DATA UNDER STUDY:

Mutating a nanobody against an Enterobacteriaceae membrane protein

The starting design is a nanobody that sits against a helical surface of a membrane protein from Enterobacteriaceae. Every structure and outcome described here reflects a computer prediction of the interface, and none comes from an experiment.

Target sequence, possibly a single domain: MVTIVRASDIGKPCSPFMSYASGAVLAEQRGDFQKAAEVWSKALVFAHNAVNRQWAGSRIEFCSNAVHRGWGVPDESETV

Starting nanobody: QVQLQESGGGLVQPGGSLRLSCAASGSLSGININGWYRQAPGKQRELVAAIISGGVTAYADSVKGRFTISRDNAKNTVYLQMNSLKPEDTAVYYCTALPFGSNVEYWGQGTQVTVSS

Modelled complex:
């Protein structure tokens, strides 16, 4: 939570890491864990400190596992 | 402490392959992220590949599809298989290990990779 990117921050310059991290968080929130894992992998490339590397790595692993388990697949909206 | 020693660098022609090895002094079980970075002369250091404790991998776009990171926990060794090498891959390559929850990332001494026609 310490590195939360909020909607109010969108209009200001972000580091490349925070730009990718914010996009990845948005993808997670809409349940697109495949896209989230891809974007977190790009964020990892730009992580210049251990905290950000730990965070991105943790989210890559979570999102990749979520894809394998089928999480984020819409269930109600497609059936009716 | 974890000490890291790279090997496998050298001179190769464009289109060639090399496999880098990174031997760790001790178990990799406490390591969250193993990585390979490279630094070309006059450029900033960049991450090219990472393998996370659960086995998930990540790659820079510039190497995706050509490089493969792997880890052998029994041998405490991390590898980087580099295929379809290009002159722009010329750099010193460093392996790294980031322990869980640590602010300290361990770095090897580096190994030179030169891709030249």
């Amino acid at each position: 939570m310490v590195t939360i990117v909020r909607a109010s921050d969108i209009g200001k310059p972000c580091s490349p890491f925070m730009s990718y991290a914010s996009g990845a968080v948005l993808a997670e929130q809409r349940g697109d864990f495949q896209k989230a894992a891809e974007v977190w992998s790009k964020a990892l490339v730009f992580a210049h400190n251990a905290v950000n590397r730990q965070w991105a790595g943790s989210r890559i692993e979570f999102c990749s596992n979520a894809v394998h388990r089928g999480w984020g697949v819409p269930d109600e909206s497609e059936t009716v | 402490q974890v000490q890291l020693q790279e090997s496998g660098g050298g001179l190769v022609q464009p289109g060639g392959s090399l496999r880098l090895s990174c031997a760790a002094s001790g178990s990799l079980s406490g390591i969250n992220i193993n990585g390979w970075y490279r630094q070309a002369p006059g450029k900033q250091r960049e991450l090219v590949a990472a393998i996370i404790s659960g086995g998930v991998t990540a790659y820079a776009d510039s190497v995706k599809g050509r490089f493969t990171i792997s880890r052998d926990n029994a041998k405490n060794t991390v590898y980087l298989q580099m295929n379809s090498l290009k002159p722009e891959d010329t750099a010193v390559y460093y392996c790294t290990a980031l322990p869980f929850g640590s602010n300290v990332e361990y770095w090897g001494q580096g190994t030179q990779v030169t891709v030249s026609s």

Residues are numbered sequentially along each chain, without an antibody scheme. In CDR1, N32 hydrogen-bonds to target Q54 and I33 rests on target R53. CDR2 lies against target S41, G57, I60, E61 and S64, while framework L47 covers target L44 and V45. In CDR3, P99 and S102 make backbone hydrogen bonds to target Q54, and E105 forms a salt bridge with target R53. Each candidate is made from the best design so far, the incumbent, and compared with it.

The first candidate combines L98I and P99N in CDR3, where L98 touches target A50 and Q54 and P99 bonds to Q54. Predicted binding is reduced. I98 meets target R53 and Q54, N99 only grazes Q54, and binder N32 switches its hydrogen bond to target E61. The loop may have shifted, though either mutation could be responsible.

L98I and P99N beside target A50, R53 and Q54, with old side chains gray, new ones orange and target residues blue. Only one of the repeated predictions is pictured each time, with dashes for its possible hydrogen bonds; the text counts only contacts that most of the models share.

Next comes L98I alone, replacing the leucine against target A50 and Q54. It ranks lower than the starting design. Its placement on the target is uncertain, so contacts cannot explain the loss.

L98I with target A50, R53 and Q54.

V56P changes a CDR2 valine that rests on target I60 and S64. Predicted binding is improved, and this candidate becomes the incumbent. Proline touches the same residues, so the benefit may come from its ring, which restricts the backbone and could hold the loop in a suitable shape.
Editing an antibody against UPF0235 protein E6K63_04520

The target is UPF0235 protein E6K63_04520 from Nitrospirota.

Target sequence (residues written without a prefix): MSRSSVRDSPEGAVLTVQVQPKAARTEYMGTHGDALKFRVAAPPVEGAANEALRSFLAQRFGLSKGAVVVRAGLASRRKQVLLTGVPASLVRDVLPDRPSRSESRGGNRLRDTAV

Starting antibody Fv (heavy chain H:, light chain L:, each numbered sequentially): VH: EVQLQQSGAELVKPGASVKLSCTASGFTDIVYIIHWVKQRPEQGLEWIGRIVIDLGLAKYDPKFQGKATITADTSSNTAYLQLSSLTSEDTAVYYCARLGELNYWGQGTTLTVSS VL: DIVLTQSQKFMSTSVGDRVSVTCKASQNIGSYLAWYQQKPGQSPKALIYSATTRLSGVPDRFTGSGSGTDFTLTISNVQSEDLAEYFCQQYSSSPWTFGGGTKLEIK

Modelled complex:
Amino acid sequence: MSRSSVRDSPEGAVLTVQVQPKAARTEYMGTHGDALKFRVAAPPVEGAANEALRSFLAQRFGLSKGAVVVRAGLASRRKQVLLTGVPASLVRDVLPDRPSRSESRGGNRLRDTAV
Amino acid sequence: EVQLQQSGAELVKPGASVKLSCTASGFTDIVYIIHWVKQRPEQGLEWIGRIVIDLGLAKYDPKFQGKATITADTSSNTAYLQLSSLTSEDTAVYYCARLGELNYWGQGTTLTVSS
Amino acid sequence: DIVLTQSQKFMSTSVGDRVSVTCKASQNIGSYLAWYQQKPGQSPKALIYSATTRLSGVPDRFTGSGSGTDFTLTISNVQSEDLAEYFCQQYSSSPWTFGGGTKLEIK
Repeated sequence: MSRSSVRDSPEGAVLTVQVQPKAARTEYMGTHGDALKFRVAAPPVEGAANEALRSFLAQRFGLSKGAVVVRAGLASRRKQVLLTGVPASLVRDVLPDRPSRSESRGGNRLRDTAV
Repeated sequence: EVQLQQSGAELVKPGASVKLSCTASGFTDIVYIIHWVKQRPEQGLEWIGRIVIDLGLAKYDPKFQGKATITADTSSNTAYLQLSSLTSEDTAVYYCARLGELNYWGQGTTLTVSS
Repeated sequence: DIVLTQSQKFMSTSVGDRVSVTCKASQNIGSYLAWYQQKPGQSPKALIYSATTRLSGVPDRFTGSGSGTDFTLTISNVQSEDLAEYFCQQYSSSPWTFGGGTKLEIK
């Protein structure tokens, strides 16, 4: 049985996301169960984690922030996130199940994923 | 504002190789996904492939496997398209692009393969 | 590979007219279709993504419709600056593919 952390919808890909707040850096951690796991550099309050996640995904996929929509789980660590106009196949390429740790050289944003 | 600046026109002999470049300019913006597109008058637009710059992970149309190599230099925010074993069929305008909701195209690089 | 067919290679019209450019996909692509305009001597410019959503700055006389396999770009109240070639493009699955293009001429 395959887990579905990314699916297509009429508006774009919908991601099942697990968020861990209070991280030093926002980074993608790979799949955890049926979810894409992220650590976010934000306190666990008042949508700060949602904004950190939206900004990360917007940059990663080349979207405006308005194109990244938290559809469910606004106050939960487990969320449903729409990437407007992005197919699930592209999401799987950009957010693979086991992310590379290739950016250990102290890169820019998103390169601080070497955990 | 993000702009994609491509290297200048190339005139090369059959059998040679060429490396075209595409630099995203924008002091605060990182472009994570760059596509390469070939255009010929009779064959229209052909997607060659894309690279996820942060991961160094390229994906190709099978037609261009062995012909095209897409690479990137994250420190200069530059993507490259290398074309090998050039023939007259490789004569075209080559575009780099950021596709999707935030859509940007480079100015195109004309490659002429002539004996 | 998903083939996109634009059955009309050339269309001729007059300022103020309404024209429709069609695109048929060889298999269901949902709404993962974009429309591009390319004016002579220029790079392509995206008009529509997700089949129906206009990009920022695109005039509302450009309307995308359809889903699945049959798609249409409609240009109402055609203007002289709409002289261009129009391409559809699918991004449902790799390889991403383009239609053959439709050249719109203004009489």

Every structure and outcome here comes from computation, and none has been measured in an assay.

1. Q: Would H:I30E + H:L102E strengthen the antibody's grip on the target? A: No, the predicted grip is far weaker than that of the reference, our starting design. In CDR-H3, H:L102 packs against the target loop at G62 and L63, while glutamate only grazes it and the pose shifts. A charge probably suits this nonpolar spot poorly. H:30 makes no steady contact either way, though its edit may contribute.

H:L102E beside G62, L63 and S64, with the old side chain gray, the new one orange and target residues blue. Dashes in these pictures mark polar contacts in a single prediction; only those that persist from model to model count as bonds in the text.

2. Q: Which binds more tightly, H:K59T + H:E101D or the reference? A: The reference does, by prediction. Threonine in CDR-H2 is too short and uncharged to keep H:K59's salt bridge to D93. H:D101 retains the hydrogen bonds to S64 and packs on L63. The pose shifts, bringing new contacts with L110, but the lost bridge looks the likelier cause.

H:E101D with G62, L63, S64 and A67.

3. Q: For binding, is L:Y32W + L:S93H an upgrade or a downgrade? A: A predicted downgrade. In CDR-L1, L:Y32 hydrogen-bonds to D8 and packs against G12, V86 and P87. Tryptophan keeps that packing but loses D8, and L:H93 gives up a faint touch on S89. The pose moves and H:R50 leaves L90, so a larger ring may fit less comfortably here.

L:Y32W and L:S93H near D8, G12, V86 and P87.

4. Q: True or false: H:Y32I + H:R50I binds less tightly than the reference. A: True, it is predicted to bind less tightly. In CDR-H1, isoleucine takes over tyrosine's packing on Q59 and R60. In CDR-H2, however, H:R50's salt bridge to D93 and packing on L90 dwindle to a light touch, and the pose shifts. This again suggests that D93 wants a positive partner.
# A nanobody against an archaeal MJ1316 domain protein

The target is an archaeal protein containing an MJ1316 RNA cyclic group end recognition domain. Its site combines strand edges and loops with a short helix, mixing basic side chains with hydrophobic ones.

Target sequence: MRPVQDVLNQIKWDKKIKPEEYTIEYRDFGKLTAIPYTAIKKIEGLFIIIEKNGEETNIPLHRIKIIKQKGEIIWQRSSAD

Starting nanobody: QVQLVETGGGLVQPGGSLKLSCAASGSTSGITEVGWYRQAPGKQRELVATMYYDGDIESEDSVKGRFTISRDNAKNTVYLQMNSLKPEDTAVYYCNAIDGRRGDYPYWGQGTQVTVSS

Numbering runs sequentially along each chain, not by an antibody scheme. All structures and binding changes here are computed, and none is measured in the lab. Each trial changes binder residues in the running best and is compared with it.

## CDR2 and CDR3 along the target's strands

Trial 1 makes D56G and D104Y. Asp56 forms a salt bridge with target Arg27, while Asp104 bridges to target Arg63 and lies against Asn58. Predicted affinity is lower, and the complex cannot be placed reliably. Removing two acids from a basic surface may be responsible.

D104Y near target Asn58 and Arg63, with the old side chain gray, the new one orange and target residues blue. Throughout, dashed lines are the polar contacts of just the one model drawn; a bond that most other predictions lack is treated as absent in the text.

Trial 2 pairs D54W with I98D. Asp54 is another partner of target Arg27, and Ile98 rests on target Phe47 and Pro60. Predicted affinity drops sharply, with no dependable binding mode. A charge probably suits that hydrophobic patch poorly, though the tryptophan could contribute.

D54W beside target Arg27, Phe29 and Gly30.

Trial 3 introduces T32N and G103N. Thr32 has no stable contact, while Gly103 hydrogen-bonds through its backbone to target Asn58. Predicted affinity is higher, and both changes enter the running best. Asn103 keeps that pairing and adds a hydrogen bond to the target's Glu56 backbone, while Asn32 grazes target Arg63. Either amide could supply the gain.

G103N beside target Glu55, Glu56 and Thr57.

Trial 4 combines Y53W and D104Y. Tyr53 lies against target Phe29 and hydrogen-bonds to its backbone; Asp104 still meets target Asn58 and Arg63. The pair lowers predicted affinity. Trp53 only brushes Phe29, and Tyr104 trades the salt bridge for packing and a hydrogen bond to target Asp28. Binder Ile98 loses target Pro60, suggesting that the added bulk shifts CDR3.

TASK DIRECTIONS: The lines to extract from the data above begin with the line containing "L98I and P99N beside" and end with the line containing "Target sequence (residues". Extract them exactly, including both.

OUTPUT:
L98I and P99N beside target A50, R53 and Q54, with old side chains gray, new ones orange and target residues blue. Only one of the repeated predictions is pictured each time, with dashes for its possible hydrogen bonds; the text counts only contacts that most of the models share.

Next comes L98I alone, replacing the leucine against target A50 and Q54. It ranks lower than the starting design. Its placement on the target is uncertain, so contacts cannot explain the loss.

L98I with target A50, R53 and Q54.

V56P changes a CDR2 valine that rests on target I60 and S64. Predicted binding is improved, and this candidate becomes the incumbent. Proline touches the same residues, so the benefit may come from its ring, which restricts the backbone and could hold the loop in a suitable shape.
Editing an antibody against UPF0235 protein E6K63_04520

The target is UPF0235 protein E6K63_04520 from Nitrospirota.

Target sequence (residues written without a prefix): MSRSSVRDSPEGAVLTVQVQPKAARTEYMGTHGDALKFRVAAPPVEGAANEALRSFLAQRFGLSKGAVVVRAGLASRRKQVLLTGVPASLVRDVLPDRPSRSESRGGNRLRDTAV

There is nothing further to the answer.